● **Extracted entries**
####

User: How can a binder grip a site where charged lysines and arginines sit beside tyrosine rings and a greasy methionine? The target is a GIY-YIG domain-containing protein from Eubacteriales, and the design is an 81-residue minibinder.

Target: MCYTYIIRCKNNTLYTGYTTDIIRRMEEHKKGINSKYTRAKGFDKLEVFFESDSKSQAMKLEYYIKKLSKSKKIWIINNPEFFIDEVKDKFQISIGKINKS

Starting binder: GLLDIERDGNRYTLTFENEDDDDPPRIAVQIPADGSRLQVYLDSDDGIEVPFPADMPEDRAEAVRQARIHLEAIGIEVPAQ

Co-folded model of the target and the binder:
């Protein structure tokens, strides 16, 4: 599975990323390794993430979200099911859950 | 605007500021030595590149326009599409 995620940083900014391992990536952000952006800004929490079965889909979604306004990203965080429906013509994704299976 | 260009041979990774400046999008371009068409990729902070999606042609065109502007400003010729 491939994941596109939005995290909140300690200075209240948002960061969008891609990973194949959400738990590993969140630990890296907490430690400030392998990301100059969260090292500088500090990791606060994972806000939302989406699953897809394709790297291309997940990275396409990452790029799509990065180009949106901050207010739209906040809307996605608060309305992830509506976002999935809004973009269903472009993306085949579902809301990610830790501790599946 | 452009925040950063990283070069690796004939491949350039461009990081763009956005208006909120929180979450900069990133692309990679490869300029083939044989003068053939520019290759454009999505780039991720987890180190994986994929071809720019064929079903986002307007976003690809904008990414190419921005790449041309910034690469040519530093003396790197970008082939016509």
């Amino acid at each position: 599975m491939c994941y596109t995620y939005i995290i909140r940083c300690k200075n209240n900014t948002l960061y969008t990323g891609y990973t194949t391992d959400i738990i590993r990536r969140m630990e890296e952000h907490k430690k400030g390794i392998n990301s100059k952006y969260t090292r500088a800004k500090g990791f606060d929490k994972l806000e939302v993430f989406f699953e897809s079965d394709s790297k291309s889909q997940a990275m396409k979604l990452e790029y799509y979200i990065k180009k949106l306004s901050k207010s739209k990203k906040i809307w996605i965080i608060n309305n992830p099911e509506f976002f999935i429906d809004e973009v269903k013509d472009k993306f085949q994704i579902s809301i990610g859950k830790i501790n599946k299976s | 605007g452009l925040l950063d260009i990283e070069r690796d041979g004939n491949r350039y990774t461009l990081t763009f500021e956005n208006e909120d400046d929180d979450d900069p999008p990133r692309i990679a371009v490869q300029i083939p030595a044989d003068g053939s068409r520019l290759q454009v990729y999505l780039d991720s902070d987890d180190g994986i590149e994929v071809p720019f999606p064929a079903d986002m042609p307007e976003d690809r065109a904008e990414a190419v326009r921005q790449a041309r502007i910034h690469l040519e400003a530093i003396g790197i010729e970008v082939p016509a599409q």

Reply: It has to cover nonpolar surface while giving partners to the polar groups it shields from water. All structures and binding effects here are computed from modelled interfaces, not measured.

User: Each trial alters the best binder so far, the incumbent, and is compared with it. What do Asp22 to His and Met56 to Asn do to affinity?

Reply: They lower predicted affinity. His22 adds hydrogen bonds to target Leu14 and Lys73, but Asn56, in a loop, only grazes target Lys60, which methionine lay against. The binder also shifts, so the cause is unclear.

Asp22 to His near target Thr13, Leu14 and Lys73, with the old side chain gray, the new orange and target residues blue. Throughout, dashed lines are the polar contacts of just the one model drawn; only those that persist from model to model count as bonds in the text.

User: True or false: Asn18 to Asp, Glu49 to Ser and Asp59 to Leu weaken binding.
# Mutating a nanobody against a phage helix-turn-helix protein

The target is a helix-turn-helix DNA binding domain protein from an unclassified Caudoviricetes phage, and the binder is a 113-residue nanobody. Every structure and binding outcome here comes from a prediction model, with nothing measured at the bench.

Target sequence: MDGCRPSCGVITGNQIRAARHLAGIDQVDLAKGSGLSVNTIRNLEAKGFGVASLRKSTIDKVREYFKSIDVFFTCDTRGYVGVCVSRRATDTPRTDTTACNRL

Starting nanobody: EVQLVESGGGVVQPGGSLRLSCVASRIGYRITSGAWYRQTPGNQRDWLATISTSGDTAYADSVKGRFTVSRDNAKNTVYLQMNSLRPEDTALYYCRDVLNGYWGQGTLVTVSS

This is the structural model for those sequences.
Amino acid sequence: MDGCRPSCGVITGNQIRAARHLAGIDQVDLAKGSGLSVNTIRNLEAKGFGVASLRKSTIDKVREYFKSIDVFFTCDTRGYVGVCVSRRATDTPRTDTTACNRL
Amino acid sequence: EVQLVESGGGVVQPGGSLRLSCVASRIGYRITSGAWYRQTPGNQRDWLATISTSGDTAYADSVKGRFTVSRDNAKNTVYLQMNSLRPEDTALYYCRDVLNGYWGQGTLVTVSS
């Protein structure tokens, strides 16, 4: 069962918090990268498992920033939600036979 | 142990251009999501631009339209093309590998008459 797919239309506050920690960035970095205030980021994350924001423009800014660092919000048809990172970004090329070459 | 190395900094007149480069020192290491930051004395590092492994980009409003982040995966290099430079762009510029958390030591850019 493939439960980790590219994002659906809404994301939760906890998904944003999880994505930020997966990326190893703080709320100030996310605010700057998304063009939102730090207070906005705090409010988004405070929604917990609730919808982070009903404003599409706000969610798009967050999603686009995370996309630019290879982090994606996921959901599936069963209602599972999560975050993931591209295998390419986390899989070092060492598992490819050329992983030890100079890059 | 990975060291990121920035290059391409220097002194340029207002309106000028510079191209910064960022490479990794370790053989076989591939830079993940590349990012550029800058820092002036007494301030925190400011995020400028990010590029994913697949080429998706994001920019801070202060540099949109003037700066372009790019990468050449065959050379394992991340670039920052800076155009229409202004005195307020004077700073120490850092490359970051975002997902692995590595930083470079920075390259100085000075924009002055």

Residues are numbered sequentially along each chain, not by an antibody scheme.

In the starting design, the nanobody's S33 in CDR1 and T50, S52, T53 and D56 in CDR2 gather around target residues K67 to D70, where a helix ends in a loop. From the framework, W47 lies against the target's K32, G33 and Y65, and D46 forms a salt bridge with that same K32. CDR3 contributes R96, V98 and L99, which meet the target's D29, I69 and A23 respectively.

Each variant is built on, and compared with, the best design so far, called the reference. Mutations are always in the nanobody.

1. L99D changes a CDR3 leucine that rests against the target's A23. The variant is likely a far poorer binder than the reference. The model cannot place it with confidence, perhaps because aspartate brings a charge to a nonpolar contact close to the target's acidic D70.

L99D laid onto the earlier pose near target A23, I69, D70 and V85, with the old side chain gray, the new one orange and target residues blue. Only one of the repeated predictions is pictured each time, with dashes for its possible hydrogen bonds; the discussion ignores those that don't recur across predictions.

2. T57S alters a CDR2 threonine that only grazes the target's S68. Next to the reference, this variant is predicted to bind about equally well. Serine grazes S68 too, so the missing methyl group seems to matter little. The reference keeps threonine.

####

● **What you are asked to do**
Write every record out again, unaltered.

● **Solution for this task**
User: How can a binder grip a site where charged lysines and arginines sit beside tyrosine rings and a greasy methionine? The target is a GIY-YIG domain-containing protein from Eubacteriales, and the design is an 81-residue minibinder.

Target: MCYTYIIRCKNNTLYTGYTTDIIRRMEEHKKGINSKYTRAKGFDKLEVFFESDSKSQAMKLEYYIKKLSKSKKIWIINNPEFFIDEVKDKFQISIGKINKS

Starting binder: GLLDIERDGNRYTLTFENEDDDDPPRIAVQIPADGSRLQVYLDSDDGIEVPFPADMPEDRAEAVRQARIHLEAIGIEVPAQ

Co-folded model of the target and the binder:
């Protein structure tokens, strides 16, 4: 599975990323390794993430979200099911859950 | 605007500021030595590149326009599409 995620940083900014391992990536952000952006800004929490079965889909979604306004990203965080429906013509994704299976 | 260009041979990774400046999008371009068409990729902070999606042609065109502007400003010729 491939994941596109939005995290909140300690200075209240948002960061969008891609990973194949959400738990590993969140630990890296907490430690400030392998990301100059969260090292500088500090990791606060994972806000939302989406699953897809394709790297291309997940990275396409990452790029799509990065180009949106901050207010739209906040809307996605608060309305992830509506976002999935809004973009269903472009993306085949579902809301990610830790501790599946 | 452009925040950063990283070069690796004939491949350039461009990081763009956005208006909120929180979450900069990133692309990679490869300029083939044989003068053939520019290759454009999505780039991720987890180190994986994929071809720019064929079903986002307007976003690809904008990414190419921005790449041309910034690469040519530093003396790197970008082939016509």
């Amino acid at each position: 599975m491939c994941y596109t995620y939005i995290i909140r940083c300690k200075n209240n900014t948002l960061y969008t990323g891609y990973t194949t391992d959400i738990i590993r990536r969140m630990e890296e952000h907490k430690k400030g390794i392998n990301s100059k952006y969260t090292r500088a800004k500090g990791f606060d929490k994972l806000e939302v993430f989406f699953e897809s079965d394709s790297k291309s889909q997940a990275m396409k979604l990452e790029y799509y979200i990065k180009k949106l306004s901050k207010s739209k990203k906040i809307w996605i965080i608060n309305n992830p099911e509506f976002f999935i429906d809004e973009v269903k013509d472009k993306f085949q994704i579902s809301i990610g859950k830790i501790n599946k299976s | 605007g452009l925040l950063d260009i990283e070069r690796d041979g004939n491949r350039y990774t461009l990081t763009f500021e956005n208006e909120d400046d929180d979450d900069p999008p990133r692309i990679a371009v490869q300029i083939p030595a044989d003068g053939s068409r520019l290759q454009v990729y999505l780039d991720s902070d987890d180190g994986i590149e994929v071809p720019f999606p064929a079903d986002m042609p307007e976003d690809r065109a904008e990414a190419v326009r921005q790449a041309r502007i910034h690469l040519e400003a530093i003396g790197i010729e970008v082939p016509a599409q």

Reply: It has to cover nonpolar surface while giving partners to the polar groups it shields from water. All structures and binding effects here are computed from modelled interfaces, not measured.

User: Each trial alters the best binder so far, the incumbent, and is compared with it. What do Asp22 to His and Met56 to Asn do to affinity?

Reply: They lower predicted affinity. His22 adds hydrogen bonds to target Leu14 and Lys73, but Asn56, in a loop, only grazes target Lys60, which methionine lay against. The binder also shifts, so the cause is unclear.

Asp22 to His near target Thr13, Leu14 and Lys73, with the old side chain gray, the new orange and target residues blue. Throughout, dashed lines are the polar contacts of just the one model drawn; only those that persist from model to model count as bonds in the text.

User: True or false: Asn18 to Asp, Glu49 to Ser and Asp59 to Leu weaken binding.
# Mutating a nanobody against a phage helix-turn-helix protein

The target is a helix-turn-helix DNA binding domain protein from an unclassified Caudoviricetes phage, and the binder is a 113-residue nanobody. Every structure and binding outcome here comes from a prediction model, with nothing measured at the bench.

Target sequence: MDGCRPSCGVITGNQIRAARHLAGIDQVDLAKGSGLSVNTIRNLEAKGFGVASLRKSTIDKVREYFKSIDVFFTCDTRGYVGVCVSRRATDTPRTDTTACNRL

Starting nanobody: EVQLVESGGGVVQPGGSLRLSCVASRIGYRITSGAWYRQTPGNQRDWLATISTSGDTAYADSVKGRFTVSRDNAKNTVYLQMNSLRPEDTALYYCRDVLNGYWGQGTLVTVSS

This is the structural model for those sequences.
Amino acid sequence: MDGCRPSCGVITGNQIRAARHLAGIDQVDLAKGSGLSVNTIRNLEAKGFGVASLRKSTIDKVREYFKSIDVFFTCDTRGYVGVCVSRRATDTPRTDTTACNRL
Amino acid sequence: EVQLVESGGGVVQPGGSLRLSCVASRIGYRITSGAWYRQTPGNQRDWLATISTSGDTAYADSVKGRFTVSRDNAKNTVYLQMNSLRPEDTALYYCRDVLNGYWGQGTLVTVSS
């Protein structure tokens, strides 16, 4: 069962918090990268498992920033939600036979 | 142990251009999501631009339209093309590998008459 797919239309506050920690960035970095205030980021994350924001423009800014660092919000048809990172970004090329070459 | 190395900094007149480069020192290491930051004395590092492994980009409003982040995966290099430079762009510029958390030591850019 493939439960980790590219994002659906809404994301939760906890998904944003999880994505930020997966990326190893703080709320100030996310605010700057998304063009939102730090207070906005705090409010988004405070929604917990609730919808982070009903404003599409706000969610798009967050999603686009995370996309630019290879982090994606996921959901599936069963209602599972999560975050993931591209295998390419986390899989070092060492598992490819050329992983030890100079890059 | 990975060291990121920035290059391409220097002194340029207002309106000028510079191209910064960022490479990794370790053989076989591939830079993940590349990012550029800058820092002036007494301030925190400011995020400028990010590029994913697949080429998706994001920019801070202060540099949109003037700066372009790019990468050449065959050379394992991340670039920052800076155009229409202004005195307020004077700073120490850092490359970051975002997902692995590595930083470079920075390259100085000075924009002055």

Residues are numbered sequentially along each chain, not by an antibody scheme.

In the starting design, the nanobody's S33 in CDR1 and T50, S52, T53 and D56 in CDR2 gather around target residues K67 to D70, where a helix ends in a loop. From the framework, W47 lies against the target's K32, G33 and Y65, and D46 forms a salt bridge with that same K32. CDR3 contributes R96, V98 and L99, which meet the target's D29, I69 and A23 respectively.

Each variant is built on, and compared with, the best design so far, called the reference. Mutations are always in the nanobody.

1. L99D changes a CDR3 leucine that rests against the target's A23. The variant is likely a far poorer binder than the reference. The model cannot place it with confidence, perhaps because aspartate brings a charge to a nonpolar contact close to the target's acidic D70.

L99D laid onto the earlier pose near target A23, I69, D70 and V85, with the old side chain gray, the new one orange and target residues blue. Only one of the repeated predictions is pictured each time, with dashes for its possible hydrogen bonds; the discussion ignores those that don't recur across predictions.

2. T57S alters a CDR2 threonine that only grazes the target's S68. Next to the reference, this variant is predicted to bind about equally well. Serine grazes S68 too, so the missing methyl group seems to matter little. The reference keeps threonine.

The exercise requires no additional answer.